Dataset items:
☆ ☆ ☆ ☆
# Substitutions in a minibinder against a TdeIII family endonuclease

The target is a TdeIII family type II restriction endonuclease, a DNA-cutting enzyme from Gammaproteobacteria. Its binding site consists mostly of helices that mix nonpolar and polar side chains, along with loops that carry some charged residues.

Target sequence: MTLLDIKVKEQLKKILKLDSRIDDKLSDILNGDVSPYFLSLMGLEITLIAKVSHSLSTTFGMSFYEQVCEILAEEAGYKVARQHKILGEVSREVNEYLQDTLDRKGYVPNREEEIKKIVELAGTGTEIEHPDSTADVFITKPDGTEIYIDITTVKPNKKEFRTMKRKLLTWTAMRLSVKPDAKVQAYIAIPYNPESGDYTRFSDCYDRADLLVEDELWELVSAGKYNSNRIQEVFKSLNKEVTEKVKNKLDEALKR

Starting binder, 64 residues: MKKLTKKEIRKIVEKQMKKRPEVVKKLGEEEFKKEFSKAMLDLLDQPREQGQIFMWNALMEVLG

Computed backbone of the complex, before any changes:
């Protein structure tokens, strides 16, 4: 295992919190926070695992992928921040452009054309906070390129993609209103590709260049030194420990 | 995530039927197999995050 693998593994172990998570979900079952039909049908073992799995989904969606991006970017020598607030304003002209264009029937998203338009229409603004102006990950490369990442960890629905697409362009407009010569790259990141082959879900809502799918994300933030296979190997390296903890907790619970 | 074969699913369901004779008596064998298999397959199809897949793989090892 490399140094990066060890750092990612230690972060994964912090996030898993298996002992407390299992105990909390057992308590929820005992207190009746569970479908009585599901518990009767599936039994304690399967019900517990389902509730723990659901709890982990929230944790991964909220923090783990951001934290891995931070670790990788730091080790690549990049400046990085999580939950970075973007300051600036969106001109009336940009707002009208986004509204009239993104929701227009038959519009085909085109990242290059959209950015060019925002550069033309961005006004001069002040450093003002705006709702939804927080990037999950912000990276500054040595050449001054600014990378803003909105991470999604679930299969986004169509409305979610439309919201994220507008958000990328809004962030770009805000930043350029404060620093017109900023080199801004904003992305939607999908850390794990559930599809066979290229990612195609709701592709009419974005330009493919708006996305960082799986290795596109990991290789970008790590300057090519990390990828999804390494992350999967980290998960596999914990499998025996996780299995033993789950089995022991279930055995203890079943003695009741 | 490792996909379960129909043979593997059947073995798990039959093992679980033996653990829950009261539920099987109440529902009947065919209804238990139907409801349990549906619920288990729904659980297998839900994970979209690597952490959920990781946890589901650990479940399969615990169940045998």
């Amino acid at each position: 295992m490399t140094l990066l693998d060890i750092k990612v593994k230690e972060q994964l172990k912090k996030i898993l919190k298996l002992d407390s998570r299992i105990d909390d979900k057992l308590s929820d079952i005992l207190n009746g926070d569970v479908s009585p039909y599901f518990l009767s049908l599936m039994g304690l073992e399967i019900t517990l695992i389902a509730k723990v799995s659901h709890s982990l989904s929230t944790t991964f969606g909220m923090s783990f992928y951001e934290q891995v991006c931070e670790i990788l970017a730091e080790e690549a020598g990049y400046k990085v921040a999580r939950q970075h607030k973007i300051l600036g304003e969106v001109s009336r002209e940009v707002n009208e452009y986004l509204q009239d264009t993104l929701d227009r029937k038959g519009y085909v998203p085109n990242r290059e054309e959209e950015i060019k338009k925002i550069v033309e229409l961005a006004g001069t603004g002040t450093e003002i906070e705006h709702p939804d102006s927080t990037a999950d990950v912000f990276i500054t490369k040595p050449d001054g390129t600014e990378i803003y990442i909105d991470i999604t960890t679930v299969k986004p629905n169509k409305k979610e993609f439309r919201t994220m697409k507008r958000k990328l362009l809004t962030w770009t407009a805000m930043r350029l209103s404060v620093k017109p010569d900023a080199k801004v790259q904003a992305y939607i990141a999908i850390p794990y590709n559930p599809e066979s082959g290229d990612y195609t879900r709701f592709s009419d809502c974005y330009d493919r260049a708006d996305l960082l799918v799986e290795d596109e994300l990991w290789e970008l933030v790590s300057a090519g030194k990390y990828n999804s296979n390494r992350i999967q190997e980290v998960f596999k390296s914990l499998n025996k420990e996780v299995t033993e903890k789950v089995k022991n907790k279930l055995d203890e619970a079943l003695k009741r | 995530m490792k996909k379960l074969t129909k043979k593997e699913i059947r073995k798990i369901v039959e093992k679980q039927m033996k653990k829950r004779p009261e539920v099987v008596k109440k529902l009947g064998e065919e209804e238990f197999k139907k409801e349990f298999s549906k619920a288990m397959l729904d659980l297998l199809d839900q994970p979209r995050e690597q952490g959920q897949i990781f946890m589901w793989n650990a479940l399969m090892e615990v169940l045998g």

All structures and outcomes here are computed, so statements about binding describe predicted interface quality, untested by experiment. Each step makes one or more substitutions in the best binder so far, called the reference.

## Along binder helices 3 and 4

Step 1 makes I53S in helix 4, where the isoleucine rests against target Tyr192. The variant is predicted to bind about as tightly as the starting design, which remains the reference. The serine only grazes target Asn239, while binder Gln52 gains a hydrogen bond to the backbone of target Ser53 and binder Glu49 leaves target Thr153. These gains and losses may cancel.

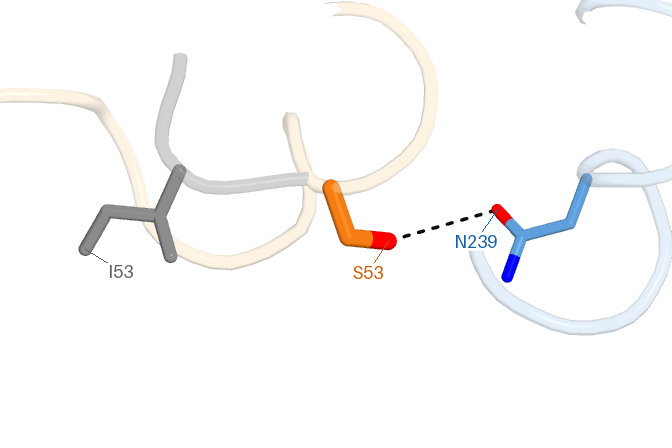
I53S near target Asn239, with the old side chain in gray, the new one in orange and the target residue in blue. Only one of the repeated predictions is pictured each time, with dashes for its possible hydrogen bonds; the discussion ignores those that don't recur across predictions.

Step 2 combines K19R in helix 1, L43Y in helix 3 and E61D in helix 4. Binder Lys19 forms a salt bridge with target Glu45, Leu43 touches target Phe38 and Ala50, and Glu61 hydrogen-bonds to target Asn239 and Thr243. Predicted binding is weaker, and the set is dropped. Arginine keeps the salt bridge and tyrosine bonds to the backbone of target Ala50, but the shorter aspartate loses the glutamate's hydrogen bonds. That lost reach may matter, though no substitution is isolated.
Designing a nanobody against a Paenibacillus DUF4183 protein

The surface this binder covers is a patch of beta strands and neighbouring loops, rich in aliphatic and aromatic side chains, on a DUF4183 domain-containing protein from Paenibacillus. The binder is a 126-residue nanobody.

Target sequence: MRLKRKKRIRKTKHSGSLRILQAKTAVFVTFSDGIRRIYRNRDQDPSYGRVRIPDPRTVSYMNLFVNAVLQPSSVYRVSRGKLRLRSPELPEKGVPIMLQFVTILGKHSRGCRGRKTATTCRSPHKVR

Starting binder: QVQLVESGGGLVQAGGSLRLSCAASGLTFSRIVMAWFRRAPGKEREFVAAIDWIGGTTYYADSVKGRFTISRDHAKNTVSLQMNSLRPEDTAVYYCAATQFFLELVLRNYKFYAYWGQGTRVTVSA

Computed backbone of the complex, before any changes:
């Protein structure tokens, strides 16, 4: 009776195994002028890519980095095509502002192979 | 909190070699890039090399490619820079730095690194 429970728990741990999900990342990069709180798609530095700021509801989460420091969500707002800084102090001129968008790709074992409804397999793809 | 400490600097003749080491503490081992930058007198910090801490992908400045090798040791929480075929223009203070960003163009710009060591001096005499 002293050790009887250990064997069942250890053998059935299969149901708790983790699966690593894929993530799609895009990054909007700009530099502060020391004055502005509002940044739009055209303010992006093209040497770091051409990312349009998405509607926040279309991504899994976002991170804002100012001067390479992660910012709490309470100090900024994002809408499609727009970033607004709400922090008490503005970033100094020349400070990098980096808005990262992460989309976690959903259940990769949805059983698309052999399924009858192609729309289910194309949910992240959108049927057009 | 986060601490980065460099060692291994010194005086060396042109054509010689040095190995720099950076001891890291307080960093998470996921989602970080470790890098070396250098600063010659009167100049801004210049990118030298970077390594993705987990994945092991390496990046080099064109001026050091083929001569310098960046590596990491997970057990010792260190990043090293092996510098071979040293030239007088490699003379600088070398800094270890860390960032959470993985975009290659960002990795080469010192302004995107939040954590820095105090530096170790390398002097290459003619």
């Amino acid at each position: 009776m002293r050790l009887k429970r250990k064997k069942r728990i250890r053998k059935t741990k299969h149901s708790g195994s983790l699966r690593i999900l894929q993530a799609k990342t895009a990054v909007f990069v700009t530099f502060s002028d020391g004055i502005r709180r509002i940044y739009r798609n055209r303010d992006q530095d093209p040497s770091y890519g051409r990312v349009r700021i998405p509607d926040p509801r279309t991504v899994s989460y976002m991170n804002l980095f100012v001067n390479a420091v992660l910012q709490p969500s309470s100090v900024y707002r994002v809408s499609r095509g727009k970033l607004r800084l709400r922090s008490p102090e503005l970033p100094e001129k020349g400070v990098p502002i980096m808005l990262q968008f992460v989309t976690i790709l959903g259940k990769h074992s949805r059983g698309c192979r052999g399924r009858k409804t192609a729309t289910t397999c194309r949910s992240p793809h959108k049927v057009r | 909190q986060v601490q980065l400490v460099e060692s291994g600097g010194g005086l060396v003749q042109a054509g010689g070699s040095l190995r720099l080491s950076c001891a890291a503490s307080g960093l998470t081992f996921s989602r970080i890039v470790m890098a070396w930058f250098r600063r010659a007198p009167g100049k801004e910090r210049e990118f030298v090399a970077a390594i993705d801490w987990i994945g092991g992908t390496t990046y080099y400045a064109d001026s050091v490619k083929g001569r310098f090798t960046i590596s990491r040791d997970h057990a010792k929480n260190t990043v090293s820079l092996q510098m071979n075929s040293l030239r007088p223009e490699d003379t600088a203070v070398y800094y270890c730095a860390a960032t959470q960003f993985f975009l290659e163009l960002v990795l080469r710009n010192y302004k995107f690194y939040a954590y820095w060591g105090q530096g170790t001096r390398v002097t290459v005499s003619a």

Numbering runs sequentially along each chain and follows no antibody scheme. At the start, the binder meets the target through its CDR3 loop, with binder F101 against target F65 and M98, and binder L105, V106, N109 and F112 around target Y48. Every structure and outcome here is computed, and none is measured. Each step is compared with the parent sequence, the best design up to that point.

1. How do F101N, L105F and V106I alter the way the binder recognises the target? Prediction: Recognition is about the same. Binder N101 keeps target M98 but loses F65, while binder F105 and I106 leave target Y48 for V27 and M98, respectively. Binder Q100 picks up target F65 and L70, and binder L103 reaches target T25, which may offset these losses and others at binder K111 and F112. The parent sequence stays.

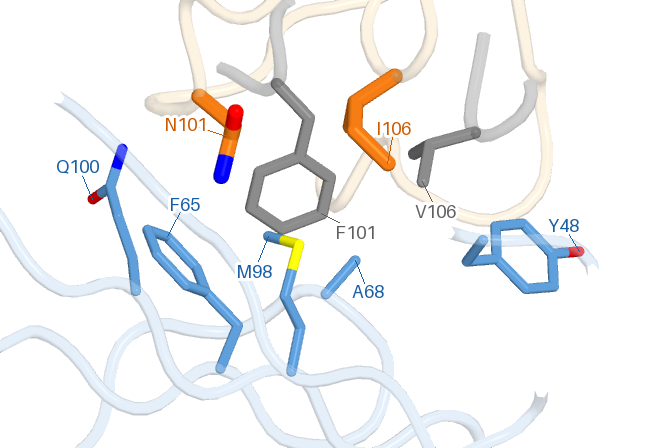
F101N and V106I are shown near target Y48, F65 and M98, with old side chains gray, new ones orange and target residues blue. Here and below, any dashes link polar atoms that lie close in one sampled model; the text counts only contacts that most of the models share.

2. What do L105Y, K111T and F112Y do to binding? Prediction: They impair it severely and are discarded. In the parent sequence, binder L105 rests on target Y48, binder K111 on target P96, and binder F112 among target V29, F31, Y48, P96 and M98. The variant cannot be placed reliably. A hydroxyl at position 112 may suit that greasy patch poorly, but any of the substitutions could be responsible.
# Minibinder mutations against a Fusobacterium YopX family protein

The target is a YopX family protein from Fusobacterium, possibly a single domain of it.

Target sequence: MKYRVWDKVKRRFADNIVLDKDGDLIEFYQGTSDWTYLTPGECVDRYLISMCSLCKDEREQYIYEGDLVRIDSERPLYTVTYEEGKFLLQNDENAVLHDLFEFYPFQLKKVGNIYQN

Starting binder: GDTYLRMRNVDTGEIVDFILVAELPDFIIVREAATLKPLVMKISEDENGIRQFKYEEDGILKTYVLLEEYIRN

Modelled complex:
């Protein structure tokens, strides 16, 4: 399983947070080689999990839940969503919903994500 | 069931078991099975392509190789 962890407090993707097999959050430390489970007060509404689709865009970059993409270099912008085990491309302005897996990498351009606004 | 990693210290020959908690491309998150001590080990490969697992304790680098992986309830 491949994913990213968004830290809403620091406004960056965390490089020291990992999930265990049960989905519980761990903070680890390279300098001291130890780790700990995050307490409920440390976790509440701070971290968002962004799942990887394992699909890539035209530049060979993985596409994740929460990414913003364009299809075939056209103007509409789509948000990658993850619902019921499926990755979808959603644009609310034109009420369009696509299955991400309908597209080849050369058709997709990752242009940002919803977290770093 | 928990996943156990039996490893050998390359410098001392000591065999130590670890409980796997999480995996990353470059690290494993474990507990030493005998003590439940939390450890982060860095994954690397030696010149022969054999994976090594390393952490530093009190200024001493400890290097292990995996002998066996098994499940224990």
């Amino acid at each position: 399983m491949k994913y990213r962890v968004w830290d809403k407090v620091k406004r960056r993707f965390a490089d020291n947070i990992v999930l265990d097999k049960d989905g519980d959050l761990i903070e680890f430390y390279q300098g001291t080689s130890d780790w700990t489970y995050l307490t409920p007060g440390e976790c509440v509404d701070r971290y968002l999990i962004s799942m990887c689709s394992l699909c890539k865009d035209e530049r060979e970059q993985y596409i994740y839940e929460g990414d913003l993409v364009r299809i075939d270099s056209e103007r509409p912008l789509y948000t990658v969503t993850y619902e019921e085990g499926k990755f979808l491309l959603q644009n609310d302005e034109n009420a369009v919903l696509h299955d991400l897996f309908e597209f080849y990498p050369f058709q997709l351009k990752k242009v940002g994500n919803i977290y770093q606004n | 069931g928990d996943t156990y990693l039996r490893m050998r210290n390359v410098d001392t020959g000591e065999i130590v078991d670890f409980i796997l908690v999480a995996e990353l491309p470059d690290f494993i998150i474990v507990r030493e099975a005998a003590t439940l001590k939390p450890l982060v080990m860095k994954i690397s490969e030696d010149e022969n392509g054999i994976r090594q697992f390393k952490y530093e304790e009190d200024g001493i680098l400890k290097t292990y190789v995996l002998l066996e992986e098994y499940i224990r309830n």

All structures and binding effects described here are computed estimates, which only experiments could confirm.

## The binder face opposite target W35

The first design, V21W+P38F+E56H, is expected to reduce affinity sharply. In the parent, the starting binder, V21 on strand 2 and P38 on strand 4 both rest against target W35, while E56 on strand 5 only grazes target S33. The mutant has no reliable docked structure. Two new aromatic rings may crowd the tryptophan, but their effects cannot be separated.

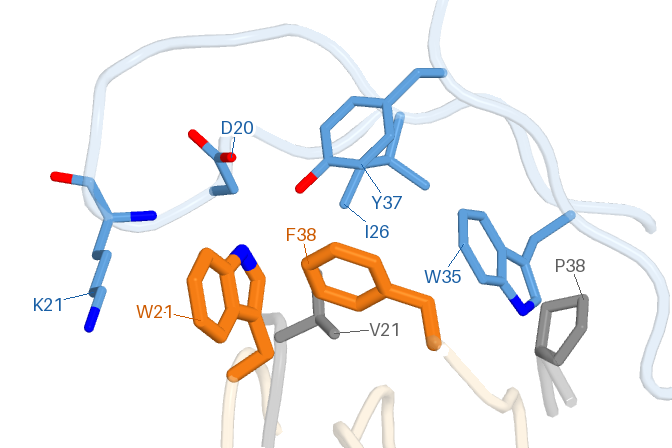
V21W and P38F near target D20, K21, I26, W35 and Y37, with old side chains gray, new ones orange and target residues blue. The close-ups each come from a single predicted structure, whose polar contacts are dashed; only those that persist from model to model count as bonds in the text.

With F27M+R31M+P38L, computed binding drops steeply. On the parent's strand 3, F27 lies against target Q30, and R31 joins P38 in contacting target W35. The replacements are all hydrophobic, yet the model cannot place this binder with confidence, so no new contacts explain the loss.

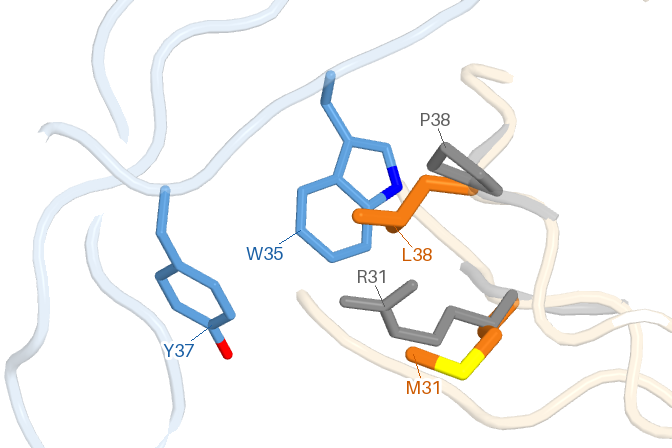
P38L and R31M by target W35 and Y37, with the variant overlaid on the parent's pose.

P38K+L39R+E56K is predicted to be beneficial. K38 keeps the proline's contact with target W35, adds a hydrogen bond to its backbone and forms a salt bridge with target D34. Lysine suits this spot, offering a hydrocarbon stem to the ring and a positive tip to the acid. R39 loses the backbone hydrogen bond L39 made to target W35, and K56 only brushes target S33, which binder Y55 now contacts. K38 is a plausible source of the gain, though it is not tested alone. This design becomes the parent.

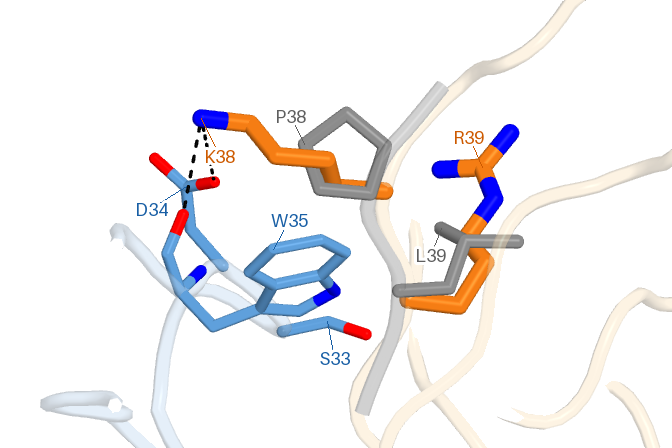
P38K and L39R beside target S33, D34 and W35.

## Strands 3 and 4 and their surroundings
☆ ☆ ☆ ☆
> **Exercise**:
An exact copy of the lines from the one with "P38K+L39R+E56K is predicted" through the last line of the records, inclusive, is required, with all pictures left out.

> **Exercise solution**:
P38K+L39R+E56K is predicted to be beneficial. K38 keeps the proline's contact with target W35, adds a hydrogen bond to its backbone and forms a salt bridge with target D34. Lysine suits this spot, offering a hydrocarbon stem to the ring and a positive tip to the acid. R39 loses the backbone hydrogen bond L39 made to target W35, and K56 only brushes target S33, which binder Y55 now contacts. K38 is a plausible source of the gain, though it is not tested alone. This design becomes the parent.

P38K and L39R beside target S33, D34 and W35.

## Strands 3 and 4 and their surroundings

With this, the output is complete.